De tout temps, la matière factuelle représente une difficulté pour notre cerveau : « le plus difficile n’est pas de décrire ce que l’on voit, mais de voir ce que l’on voit » (Péguy). Mais la curiosité -qui n’est pas un défaut- et le débat qu’autorisent l’éducation et la démocratie doivent conduire les individus à une forme de discernement qui permette aux faits de s’imposer. Quelle décision, individuelle ou collective, peut être prise valablement sans certitude des faits ? Le confort de la confirmation des opinions, la complaisance pour l’information fausse ou non vérifiée reposent sur l’absence de volonté et d’effort, qu’entretiennent les réseaux sociaux. Et du coup ceux-ci offrent tous les moyens de manipulation aux prophètes et aux chefs pour faire et dominer les opinions qui n’entendent plus les savants.
L’entretien du doute n’est plus un moyen d’avancer vers la connaissance en éliminant ses propres biais mais au contraire le moyen pour les esprits affaiblis de contester la réalité pour en inventer une qui leur convienne : les conspirationnistes refusent ainsi l’information qui ne les conforte pas dans leur identification au groupe, à l’opinion qu’ils ont choisi ou qui leur est imposée sans qu’ils en aient conscience.

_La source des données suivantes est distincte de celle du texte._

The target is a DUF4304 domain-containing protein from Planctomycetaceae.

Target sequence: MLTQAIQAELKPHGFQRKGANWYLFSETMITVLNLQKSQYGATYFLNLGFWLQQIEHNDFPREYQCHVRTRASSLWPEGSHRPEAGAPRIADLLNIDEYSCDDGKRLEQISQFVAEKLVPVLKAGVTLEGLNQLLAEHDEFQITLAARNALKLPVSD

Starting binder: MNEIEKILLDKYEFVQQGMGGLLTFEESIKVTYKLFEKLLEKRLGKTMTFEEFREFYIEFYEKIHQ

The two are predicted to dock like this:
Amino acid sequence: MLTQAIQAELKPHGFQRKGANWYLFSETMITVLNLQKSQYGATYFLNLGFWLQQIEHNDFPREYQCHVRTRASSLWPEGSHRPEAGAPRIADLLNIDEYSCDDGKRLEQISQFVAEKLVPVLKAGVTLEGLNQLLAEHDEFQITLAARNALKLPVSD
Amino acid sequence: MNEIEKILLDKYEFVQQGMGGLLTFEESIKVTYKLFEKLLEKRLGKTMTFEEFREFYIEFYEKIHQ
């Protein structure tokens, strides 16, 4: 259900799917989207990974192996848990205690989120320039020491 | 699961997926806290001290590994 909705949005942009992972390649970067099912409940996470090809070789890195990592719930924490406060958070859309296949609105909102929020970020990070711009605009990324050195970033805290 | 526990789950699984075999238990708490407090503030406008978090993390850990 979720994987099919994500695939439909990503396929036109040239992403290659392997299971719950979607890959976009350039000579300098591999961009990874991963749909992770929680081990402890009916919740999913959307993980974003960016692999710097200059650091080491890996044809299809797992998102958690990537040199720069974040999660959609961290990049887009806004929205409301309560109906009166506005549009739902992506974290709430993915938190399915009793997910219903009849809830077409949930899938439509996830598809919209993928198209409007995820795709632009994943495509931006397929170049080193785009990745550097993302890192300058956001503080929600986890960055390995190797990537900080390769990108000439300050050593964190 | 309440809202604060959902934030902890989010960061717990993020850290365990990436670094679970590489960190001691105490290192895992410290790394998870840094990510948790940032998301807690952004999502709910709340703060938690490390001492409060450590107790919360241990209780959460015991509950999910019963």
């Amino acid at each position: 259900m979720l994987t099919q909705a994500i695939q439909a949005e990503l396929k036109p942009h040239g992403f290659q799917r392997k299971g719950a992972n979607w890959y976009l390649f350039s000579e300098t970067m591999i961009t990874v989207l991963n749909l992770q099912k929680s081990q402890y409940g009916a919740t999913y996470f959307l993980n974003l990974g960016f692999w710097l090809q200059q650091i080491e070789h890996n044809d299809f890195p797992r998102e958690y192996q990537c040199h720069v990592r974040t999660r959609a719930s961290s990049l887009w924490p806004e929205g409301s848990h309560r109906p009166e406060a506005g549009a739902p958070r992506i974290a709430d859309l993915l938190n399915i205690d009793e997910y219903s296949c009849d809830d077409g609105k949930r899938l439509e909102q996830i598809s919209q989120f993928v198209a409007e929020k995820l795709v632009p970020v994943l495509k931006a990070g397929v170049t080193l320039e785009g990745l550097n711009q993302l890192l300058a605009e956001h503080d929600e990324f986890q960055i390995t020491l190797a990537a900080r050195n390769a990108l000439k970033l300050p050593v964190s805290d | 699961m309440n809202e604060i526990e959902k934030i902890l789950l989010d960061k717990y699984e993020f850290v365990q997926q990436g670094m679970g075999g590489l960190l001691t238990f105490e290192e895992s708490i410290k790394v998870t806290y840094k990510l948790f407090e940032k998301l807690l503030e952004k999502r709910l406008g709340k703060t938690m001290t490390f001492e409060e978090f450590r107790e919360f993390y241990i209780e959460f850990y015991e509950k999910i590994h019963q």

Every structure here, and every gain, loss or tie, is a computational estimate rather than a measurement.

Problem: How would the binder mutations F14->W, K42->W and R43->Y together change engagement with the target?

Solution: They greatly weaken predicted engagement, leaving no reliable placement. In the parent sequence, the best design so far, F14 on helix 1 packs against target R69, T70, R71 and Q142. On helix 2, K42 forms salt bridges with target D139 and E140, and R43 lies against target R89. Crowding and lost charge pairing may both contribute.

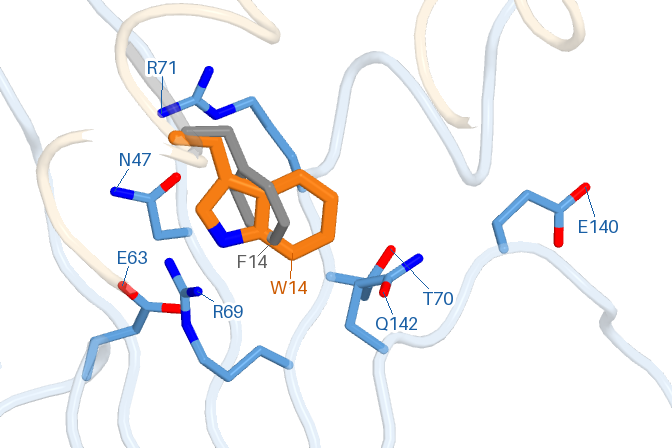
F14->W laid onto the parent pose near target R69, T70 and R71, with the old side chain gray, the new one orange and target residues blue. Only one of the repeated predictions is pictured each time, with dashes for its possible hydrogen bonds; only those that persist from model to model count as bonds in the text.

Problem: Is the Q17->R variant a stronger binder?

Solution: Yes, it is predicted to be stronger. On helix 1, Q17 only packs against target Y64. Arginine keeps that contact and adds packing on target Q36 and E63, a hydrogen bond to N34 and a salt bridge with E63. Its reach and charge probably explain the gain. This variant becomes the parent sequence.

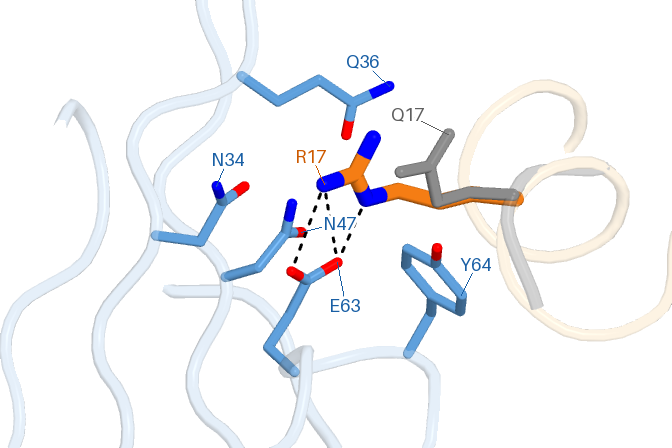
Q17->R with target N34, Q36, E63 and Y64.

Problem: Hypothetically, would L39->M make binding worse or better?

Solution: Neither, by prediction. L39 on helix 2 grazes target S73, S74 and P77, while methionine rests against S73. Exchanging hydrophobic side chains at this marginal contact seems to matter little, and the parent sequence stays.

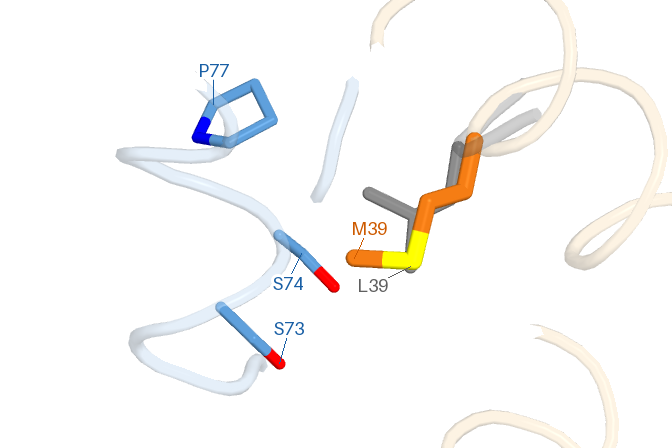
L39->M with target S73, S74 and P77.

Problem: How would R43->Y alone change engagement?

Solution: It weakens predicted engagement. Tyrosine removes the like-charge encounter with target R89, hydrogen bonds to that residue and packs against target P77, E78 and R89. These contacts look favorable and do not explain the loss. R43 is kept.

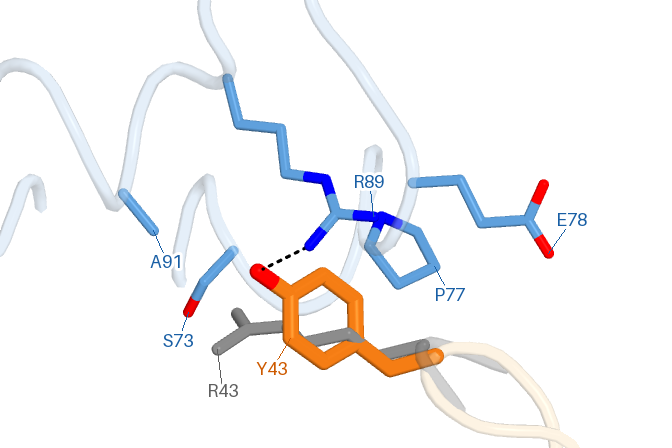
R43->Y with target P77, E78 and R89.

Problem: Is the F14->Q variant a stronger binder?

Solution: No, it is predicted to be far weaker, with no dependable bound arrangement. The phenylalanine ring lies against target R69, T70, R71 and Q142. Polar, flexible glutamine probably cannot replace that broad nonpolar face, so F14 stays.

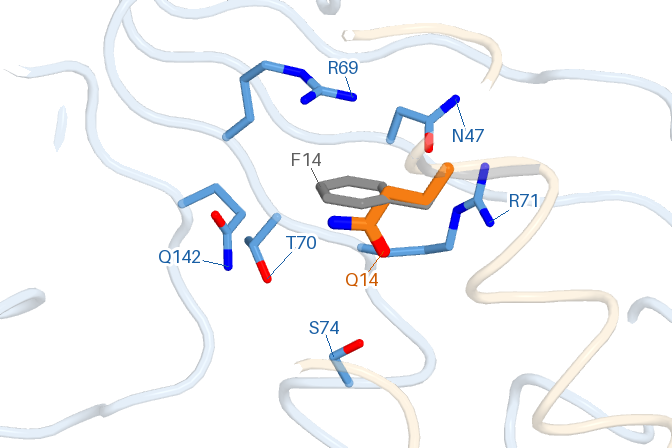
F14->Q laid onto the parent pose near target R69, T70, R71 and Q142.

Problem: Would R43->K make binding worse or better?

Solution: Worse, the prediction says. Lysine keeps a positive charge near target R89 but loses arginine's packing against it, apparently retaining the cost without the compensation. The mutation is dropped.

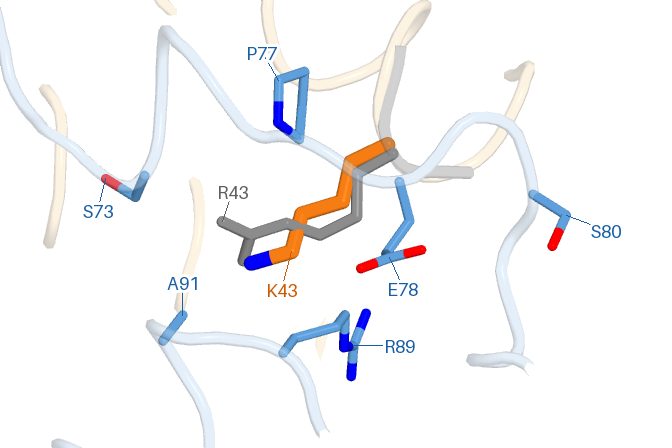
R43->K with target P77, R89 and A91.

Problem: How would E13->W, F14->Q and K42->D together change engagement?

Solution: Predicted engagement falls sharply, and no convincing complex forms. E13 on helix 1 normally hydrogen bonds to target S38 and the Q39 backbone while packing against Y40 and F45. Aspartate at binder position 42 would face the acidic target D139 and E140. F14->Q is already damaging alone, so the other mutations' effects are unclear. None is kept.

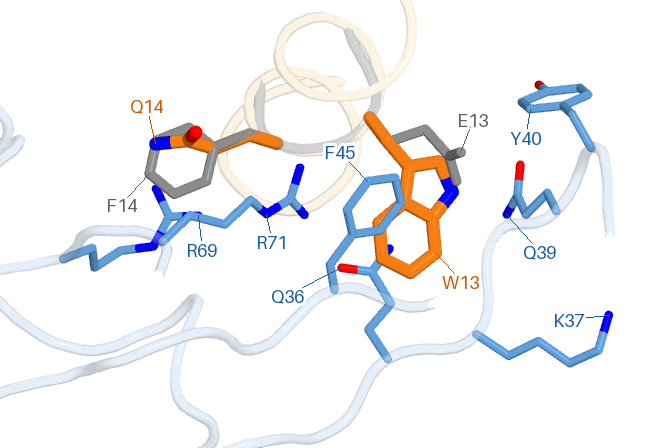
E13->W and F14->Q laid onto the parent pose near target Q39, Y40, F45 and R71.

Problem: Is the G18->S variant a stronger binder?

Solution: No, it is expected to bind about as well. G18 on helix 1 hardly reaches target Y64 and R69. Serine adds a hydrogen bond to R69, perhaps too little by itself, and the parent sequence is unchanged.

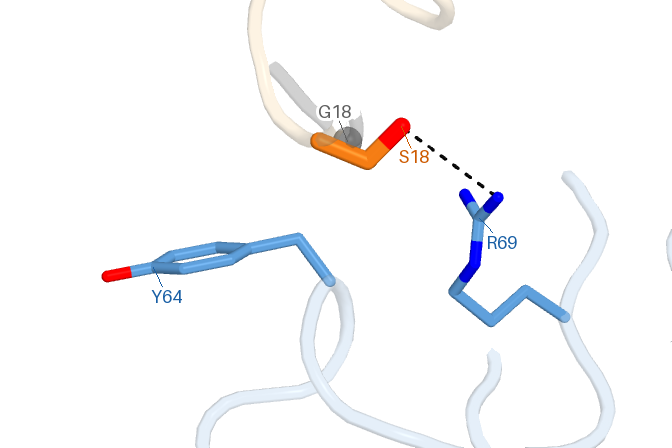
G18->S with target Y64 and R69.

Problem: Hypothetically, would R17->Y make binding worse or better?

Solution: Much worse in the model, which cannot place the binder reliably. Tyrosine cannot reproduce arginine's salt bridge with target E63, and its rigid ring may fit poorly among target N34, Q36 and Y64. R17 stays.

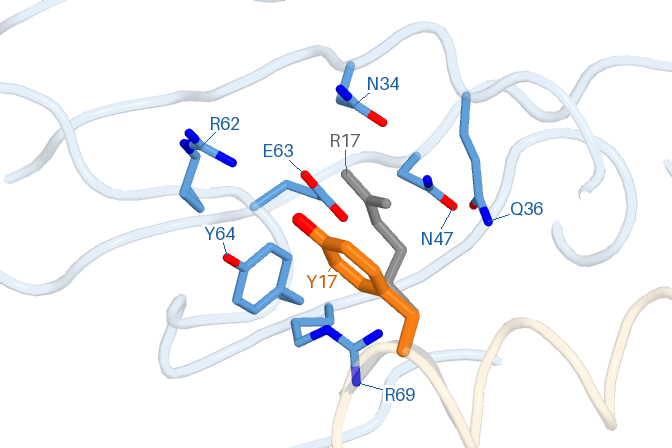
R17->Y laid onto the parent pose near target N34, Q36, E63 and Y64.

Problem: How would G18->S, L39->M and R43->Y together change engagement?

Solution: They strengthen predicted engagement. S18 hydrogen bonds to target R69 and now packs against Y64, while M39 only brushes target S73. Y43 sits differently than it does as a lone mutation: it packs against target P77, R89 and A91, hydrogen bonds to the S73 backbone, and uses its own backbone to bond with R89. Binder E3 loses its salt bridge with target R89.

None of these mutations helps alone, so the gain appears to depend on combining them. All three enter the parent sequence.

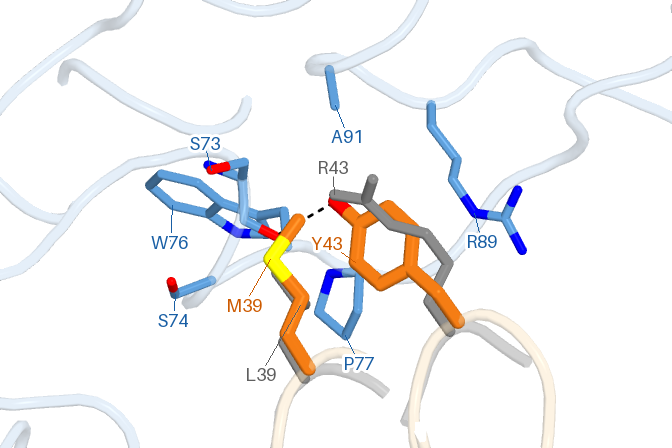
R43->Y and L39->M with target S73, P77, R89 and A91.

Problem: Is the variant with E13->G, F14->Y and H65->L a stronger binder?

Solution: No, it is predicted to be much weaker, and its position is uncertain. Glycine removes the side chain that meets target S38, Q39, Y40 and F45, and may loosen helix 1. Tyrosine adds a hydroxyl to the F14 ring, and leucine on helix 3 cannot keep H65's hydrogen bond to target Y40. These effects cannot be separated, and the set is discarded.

Ce trait de notre époque marquant la fragilité des faits touche bien sûr la matière économique, surtout dans notre pays qui part d’un niveau d’éducation très faible. Évidemment les statistiques sont la première victime : elles sont vulnérables de naissance, le grand statisticien Jean-Louis Boursin les ayant qualifiées de possible « forme scientifique du mensonge ». Sans en contester la réalité mais en éduquant au contraire sur l’usage et la présentation qui peuvent en être faits. Les faits et chiffres économiques se retrouvent souvent sous la forme de statistiques ; aussi est-il courant de voir la réalité économique tue ou dissimulée par l’entretien d’une méfiance à l’égard des statistiques -qualifiées de fausses ou biaisées- qui se prévaut aussi d’un mépris à l’égard de l’intendance. Récemment le Ministre de l’Économie a ainsi pu dire qu’en matière de réduction des dépenses publiques « le plus dur est devant nous » : drôle d’expression qui sous-entend que la direction a été prise et une partie du chemin accompli : pourtant les dépenses publiques en 2023 ont atteint un niveau record qui se traduit par un déficit de 4,9% du PIB, le plus élevé des grands pays de la zone euro. Alors en économie comme pour le reste, l’exigence démocratique doit être celle de la vérité des faits. À la suite des éclairages de Géraldine Muhlmann on lira avec attention « Factfulness » de Hans Rosling (2018).